EXERCISE DIRECTIONS: Scan the entries and state how many lines contain "MKNFILPFPQTKLHEMFPEKEIRQVDLDGLKVGITRIGDEFFAFESTCPHRMTSLIPGDISEEKEVICPLHSYRFDLKTGAVKAGMCRELEIYPVEIVEEGLKISIPKVSN". Write no other text.

+++ DATASET RECORDS

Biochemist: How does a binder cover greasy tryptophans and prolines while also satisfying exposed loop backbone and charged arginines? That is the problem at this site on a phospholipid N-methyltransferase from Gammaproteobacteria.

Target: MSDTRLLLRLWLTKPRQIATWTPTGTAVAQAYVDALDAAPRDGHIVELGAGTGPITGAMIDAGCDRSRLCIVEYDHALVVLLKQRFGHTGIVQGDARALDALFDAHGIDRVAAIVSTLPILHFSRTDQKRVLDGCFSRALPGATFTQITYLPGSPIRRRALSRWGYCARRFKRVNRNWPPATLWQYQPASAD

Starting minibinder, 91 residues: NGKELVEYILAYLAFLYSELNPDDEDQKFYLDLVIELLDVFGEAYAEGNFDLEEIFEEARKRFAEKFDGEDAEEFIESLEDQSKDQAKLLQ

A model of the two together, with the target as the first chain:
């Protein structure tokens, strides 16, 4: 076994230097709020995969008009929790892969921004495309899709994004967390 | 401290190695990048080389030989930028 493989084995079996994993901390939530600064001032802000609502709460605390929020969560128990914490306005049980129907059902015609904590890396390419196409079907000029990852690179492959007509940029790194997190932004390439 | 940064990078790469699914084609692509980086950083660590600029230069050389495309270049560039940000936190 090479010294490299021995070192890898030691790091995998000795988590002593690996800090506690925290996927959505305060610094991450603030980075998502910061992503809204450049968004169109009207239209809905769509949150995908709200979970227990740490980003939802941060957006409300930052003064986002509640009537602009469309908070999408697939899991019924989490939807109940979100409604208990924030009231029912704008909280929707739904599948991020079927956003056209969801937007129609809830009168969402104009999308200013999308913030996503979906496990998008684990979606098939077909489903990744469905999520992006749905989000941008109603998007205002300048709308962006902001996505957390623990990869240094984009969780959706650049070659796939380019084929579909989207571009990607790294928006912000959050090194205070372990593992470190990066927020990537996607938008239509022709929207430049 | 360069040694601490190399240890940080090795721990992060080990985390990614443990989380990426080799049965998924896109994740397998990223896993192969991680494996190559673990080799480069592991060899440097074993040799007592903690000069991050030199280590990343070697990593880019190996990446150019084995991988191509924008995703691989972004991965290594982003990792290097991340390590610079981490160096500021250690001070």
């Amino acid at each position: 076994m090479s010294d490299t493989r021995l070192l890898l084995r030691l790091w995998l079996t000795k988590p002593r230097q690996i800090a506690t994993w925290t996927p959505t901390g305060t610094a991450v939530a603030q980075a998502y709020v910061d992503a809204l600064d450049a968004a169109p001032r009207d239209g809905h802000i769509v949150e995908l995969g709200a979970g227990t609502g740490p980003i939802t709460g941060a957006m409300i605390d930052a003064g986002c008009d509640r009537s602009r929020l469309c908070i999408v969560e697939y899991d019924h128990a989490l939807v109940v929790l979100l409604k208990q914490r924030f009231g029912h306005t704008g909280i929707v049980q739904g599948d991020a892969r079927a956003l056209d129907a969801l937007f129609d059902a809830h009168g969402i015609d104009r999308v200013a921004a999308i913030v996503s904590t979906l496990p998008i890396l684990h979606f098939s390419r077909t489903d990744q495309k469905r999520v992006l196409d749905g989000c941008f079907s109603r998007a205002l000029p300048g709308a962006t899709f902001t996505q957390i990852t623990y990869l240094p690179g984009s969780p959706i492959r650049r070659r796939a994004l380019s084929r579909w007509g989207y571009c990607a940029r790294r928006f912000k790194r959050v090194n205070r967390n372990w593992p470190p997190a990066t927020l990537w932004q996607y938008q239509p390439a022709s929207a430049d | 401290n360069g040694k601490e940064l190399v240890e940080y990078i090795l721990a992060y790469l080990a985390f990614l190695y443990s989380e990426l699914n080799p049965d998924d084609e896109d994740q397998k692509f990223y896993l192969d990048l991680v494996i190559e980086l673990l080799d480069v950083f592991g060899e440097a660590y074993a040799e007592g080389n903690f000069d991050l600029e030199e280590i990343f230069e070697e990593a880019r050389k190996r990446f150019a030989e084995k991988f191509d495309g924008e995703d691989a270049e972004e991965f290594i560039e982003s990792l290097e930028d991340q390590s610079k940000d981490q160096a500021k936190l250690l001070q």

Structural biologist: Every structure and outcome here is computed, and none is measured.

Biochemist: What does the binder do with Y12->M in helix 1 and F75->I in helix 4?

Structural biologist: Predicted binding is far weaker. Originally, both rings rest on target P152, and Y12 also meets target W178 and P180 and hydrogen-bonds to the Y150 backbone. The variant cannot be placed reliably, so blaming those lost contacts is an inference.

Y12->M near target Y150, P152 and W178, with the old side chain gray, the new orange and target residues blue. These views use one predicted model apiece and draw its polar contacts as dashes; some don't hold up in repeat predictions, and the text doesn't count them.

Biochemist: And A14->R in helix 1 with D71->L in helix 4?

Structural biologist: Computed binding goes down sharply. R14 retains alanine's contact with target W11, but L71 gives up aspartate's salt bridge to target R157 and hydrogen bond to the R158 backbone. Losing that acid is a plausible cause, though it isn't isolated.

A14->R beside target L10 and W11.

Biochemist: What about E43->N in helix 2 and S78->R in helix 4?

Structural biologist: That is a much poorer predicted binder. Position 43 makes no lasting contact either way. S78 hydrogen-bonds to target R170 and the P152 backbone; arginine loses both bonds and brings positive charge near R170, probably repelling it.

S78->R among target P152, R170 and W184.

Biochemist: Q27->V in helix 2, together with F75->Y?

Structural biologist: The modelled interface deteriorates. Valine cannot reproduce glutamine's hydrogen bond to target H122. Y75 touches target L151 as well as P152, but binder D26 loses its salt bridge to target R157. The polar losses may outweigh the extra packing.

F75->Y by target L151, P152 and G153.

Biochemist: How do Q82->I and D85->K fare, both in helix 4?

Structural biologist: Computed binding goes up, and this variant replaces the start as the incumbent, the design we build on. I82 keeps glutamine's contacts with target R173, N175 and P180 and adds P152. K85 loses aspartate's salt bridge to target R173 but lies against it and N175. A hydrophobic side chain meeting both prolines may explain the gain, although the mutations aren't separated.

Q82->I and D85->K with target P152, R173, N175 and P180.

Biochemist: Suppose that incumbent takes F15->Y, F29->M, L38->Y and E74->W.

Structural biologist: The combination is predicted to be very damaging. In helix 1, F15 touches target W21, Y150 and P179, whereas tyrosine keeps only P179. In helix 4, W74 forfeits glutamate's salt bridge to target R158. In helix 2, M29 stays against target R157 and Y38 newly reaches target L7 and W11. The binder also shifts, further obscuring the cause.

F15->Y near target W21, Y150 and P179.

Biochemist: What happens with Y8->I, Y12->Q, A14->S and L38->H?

++++++
+++ DATASET RECORDS

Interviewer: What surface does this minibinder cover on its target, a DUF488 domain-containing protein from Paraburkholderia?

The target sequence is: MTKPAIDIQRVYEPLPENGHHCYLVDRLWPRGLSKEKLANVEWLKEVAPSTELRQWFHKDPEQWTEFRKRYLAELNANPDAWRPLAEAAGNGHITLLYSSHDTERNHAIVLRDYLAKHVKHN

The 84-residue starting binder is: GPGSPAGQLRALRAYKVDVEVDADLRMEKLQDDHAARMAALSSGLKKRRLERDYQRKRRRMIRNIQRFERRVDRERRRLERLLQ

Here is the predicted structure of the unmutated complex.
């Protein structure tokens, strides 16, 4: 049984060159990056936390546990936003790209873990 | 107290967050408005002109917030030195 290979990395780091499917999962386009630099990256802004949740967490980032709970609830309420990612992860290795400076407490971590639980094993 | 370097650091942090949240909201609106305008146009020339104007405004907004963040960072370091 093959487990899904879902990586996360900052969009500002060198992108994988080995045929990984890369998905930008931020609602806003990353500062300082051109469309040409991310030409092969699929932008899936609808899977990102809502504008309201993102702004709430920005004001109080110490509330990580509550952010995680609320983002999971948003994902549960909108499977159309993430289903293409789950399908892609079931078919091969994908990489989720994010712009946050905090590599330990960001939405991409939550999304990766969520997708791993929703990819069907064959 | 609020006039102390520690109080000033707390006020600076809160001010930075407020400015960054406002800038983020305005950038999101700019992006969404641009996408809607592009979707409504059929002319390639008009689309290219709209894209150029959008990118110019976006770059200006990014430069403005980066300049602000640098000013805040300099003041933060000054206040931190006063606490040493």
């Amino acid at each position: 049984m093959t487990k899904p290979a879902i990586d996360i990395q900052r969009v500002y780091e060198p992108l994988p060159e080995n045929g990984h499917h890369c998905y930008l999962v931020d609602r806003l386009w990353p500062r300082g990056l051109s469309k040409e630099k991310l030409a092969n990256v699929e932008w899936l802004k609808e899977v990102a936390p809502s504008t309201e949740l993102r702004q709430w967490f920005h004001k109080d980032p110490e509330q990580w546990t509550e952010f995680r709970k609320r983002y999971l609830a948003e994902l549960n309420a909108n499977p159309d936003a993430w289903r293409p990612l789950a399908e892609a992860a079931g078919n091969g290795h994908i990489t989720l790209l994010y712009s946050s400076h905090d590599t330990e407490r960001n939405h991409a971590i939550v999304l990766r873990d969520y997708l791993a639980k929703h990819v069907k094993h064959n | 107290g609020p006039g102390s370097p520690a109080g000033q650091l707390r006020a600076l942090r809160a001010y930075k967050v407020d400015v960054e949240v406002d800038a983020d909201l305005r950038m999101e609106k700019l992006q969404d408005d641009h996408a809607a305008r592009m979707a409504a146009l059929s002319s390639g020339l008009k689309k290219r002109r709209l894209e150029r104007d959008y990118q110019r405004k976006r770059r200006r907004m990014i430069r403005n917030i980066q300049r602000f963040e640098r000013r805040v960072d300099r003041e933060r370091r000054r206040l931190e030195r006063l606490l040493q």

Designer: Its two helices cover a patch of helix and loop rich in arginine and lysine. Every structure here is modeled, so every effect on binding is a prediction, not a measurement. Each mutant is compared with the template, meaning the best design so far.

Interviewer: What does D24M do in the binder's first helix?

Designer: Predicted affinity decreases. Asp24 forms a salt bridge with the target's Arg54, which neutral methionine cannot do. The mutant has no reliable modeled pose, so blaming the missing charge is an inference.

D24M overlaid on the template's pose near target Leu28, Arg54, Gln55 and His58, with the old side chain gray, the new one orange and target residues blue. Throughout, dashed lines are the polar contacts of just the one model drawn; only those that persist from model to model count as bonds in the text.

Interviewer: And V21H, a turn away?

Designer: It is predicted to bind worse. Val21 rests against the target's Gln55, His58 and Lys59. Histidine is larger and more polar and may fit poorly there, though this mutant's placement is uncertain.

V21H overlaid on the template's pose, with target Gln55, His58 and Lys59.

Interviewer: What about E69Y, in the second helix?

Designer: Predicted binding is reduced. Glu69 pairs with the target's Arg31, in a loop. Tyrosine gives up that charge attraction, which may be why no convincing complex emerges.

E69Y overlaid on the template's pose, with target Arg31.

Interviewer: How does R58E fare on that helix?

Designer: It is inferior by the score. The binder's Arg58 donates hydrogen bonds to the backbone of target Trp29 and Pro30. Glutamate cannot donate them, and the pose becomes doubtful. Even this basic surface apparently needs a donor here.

++++++
+++ DATASET RECORDS

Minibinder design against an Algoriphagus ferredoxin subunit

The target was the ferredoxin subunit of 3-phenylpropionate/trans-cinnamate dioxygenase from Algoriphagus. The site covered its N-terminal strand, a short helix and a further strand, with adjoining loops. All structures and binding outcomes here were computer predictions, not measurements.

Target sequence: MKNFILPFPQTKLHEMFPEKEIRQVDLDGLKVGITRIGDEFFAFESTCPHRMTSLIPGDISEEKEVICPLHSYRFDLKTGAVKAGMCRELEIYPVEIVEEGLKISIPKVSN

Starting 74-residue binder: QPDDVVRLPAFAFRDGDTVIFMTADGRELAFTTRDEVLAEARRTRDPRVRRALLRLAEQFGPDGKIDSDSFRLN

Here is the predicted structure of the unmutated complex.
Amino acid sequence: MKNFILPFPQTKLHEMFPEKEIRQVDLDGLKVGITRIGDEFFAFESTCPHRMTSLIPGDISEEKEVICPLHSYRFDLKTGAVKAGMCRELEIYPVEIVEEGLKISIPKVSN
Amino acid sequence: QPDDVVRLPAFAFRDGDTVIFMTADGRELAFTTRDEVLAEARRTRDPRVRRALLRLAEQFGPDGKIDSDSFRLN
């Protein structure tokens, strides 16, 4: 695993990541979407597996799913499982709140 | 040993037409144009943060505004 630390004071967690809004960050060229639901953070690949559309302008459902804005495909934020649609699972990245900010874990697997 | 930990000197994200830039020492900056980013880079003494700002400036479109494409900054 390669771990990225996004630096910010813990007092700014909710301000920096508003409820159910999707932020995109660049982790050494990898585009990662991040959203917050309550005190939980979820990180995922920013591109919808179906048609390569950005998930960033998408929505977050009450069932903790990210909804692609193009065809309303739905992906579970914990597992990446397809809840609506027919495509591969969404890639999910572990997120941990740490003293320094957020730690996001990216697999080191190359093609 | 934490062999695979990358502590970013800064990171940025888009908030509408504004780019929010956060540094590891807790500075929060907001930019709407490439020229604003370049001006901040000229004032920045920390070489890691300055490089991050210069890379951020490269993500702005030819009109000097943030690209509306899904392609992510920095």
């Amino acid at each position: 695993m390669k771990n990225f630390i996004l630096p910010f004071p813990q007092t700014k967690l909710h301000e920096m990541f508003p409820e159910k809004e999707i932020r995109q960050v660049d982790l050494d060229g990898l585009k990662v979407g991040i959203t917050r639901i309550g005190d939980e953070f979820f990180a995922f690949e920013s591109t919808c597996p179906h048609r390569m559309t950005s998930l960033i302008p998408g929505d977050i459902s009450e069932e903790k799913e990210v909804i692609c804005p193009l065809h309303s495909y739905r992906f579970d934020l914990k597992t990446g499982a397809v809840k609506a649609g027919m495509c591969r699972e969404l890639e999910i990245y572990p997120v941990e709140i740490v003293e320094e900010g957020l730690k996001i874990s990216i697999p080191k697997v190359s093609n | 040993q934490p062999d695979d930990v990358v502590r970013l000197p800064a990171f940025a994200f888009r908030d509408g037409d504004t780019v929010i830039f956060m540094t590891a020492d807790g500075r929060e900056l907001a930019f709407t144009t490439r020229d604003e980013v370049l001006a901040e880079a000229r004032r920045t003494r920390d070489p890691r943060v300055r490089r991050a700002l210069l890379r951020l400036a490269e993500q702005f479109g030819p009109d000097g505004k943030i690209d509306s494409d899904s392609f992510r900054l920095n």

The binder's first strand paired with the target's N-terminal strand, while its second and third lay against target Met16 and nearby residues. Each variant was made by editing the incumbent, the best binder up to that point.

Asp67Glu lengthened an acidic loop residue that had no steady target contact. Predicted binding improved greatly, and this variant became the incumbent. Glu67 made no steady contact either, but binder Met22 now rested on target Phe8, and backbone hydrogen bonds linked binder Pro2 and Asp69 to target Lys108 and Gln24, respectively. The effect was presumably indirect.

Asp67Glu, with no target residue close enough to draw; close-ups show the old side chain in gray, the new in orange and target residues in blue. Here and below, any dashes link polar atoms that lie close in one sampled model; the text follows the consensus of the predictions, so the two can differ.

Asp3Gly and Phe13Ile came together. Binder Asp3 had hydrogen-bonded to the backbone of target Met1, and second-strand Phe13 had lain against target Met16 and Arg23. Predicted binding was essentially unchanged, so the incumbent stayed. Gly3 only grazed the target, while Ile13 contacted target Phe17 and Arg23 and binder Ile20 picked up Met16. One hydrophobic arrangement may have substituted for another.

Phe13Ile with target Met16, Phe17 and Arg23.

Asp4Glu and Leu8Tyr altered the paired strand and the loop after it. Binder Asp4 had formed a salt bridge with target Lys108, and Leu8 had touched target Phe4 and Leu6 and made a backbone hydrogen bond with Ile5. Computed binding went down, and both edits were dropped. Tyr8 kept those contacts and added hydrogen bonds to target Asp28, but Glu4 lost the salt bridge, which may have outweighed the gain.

++++++

SOLUTION TO THIS EXERCISE: 2